Yesterday I created a tool in Golang to help me render my animations a little faster. Although the alterior reason was to check my Golang proficiency, today I rewrote it in Rust and I was blown away by the differences in the final products.

When I’m rendering animations for a YouTube video, the general development iteration comprises me creating or modifying a file, switching to a different terminal pane and manually issuing a manim command for the respective file to render and play the animation. My goal was to automate the last two processes, switching terminal panes and manually issuing a command. The idea is to have a tool running in the background that listens for filesystem events, like when a file gets created or modified, and if the file happens to contain an animation, renders it. On linux systems, it’s mostly a bunch of bindings to inotify but I have used platform agnostic libraries for both the languages.

There are also a few knobs that can be turned when it comes to rendering these animations. Arguably the most important one among them is the quality parameter. A bulk of my development cycles are spent rendering animations at a low quality and previewing them for feedback. Once I’m satisfied with the animation, I tend to create a high quality render for sanity checks as well as for placing them on the final project timeline.

Since I’m working solo for now without editors and peer animators, there’s no race condition as to which animation gets rendered first it two files are modified at the same time.

The Go version took me around 6 hours to finish. The Rust version fared at a maximum of 4 hours. The Go tool should have taken less time compared to the Rust tool because I used the CharmBracelet stack including BubbleTea, [Bubbles] (https://github.com/charmbracelet/bubbles) and LipGloss. For those who are unaware, BubbleTea uses the Elm architecture for rendering and I have already worked on a GUI project that employs the Elm architecture.

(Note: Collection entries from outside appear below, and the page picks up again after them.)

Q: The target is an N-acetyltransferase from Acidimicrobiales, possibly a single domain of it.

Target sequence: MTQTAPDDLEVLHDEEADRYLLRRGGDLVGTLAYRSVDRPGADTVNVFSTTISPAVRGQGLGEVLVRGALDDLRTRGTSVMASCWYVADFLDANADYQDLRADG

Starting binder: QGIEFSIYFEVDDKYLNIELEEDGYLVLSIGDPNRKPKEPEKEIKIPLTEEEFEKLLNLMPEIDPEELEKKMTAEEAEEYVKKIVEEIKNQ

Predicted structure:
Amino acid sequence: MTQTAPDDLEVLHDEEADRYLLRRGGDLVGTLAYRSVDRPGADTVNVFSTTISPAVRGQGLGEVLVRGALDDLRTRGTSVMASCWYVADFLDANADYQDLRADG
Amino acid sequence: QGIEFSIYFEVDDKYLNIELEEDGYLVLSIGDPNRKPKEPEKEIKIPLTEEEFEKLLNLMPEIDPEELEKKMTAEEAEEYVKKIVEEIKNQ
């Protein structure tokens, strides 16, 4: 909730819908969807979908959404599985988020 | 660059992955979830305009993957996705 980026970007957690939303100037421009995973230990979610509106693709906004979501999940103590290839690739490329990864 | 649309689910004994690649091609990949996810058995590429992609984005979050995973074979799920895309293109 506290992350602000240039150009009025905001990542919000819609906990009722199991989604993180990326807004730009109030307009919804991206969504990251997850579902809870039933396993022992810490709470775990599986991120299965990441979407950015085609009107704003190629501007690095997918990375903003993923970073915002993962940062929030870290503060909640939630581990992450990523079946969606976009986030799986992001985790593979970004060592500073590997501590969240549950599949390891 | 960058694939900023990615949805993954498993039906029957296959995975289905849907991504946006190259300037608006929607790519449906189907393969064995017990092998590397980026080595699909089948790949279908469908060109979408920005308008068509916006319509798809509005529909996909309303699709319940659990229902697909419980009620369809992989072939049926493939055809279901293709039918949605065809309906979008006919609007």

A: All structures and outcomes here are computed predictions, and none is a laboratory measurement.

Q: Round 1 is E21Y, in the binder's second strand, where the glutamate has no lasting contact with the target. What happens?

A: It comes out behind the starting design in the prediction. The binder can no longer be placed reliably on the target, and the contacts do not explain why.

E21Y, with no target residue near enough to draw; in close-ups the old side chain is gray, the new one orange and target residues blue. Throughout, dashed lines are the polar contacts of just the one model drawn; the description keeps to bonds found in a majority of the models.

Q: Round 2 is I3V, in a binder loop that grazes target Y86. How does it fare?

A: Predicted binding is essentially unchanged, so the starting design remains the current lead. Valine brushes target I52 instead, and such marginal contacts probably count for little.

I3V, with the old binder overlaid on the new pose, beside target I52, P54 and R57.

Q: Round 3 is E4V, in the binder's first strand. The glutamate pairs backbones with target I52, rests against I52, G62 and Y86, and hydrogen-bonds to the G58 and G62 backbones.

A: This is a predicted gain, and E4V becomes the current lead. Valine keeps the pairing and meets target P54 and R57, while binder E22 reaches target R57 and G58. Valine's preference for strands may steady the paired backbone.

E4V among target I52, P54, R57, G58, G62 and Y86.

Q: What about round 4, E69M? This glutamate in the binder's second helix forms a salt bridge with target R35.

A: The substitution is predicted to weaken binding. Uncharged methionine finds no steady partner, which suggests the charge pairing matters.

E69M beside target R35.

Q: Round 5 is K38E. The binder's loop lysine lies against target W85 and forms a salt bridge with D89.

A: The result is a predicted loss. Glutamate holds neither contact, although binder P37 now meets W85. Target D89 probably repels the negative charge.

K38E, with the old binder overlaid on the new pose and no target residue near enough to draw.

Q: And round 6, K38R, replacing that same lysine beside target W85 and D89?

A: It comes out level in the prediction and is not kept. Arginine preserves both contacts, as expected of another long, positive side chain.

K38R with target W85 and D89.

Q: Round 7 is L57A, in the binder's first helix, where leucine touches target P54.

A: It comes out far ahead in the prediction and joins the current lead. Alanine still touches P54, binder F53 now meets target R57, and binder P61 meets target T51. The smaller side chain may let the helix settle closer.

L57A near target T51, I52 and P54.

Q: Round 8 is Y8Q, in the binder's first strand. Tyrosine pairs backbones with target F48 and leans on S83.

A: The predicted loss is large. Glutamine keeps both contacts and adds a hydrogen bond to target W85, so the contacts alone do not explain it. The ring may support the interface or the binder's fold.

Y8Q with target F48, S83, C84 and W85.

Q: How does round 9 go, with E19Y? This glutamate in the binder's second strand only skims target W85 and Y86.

For the Rust side, I went with ratatui with a few libraries like tui-term and tui-explorer for scaffolding. tui-term enabled me to easily spawn a pseudo terminal session in a pane inside the current program and ratatui-explorer was useful for a quick and easy file explorer.

The Go version had pretty things like modals and popups akin to a GUI application. In some sense, it felt more beginner friendly.

The go version

I had this strikingly different mindset when I was developing the Rust version. Knowing that my hands are chained to the keyboard and that I don’t need a mouse, I designed the Rust version to be more keyboard centric. Using the tab or arrow keys to move around? No thank you, hjkl is fine by me.

Rust file picker

Focus on buttons and then hit enter to perform actions? Nah, key chords are faster. For this version, I chose the minimalist route, taking subtle inspirations from helix.

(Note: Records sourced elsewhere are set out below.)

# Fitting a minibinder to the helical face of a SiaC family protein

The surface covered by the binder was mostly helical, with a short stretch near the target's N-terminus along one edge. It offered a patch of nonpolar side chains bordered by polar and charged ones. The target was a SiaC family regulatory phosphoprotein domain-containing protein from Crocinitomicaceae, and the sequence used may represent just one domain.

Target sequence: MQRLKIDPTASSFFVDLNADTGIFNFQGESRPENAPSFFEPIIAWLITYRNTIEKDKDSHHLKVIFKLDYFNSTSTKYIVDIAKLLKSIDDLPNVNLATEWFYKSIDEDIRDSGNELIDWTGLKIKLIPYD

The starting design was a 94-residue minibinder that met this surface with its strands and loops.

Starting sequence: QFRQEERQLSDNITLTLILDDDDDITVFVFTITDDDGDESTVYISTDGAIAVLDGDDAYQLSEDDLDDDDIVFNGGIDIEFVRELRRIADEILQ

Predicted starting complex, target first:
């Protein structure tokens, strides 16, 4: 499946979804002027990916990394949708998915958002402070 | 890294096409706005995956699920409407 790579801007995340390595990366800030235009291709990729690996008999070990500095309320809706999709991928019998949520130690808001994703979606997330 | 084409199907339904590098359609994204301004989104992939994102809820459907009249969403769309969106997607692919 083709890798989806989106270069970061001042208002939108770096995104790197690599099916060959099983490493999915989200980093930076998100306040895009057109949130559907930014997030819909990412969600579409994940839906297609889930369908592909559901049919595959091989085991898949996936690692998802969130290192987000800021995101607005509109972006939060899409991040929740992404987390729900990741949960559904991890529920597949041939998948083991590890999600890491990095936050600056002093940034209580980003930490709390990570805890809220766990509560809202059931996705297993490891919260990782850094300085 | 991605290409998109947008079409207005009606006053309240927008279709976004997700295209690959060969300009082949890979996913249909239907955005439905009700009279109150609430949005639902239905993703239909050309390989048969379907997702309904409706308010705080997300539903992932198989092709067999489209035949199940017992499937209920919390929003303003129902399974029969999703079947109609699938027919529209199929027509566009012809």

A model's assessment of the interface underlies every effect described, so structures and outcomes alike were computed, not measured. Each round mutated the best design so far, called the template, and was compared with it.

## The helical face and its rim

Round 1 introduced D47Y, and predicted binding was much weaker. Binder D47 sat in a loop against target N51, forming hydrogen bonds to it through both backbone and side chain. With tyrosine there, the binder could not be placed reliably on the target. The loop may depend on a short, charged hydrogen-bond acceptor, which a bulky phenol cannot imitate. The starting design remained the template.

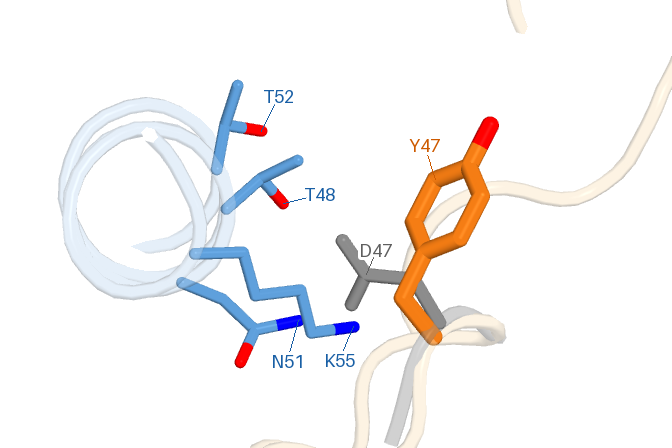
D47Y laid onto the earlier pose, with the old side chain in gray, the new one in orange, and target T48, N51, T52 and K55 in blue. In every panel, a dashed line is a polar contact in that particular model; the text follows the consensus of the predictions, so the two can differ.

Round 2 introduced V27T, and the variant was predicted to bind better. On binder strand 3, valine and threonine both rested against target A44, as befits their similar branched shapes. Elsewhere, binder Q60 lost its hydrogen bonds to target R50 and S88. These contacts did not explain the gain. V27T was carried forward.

Helix has a feature akin to the whichkey plugin for neovim where if you press a key like g and wait, it shows you what keys to press next for related actions. For the g example, it would say that you can press g again to go to the file’s start, e to go the file’s end and so on.

Triggering a re-render in the Rust version

The Rust tool has a single pane at the center which displays the output of manim commands that get executed. A to status line describes the current working directory and the current render quality. Lastly, there’s a bottom legend that tells you what key chord you can chain next for a particular action. For example, you start a key chord by pressing space, then you can press q to enter the context of setting the render quality. Finally you can press keys like l for 480p, m for 720p, h for 1080p and so on.

Triggering a re-render in the Rust version

The last point in favor of the second architecture is how the key chords solidify in my muscle memory. After using it for just a few minutes, I’m already incredibly (blazingly) fast at it. Compare that to the more polished design of the first, where using tabs and arrow keys always feels hit or miss.

It’s incredibly fascinating how a change in the language made a perceptible difference in the architecture of the final products. However, I don’t think this is necessarily a fault of BubbleTea or any of the other CharmBracelet products. Rather, it’s a fault in my perception of the languages. I’ve always thought of Go as a loosey-goosey language because it feels like Python with more sanity and less magic. When I’m building a Golang tool, it feels like I’m making a paper plane whereas building a Rust tool feels like using magnalum to build an actual airplane.

With that said, if you’re a beginner and Arc<RwLock<T>> gave you a jumpscare, it might be worth sticking with Golang CharmBracelet stack, it’s simple and can take you pretty far. If you’re good with Rust, don’t sleep on ratatui. It’s way better than how I remember it from a couple years ago. If you’re interested in the code, check out the Go project here (the repository is no longer available, so you just have to take my word for it) and the Rust project here.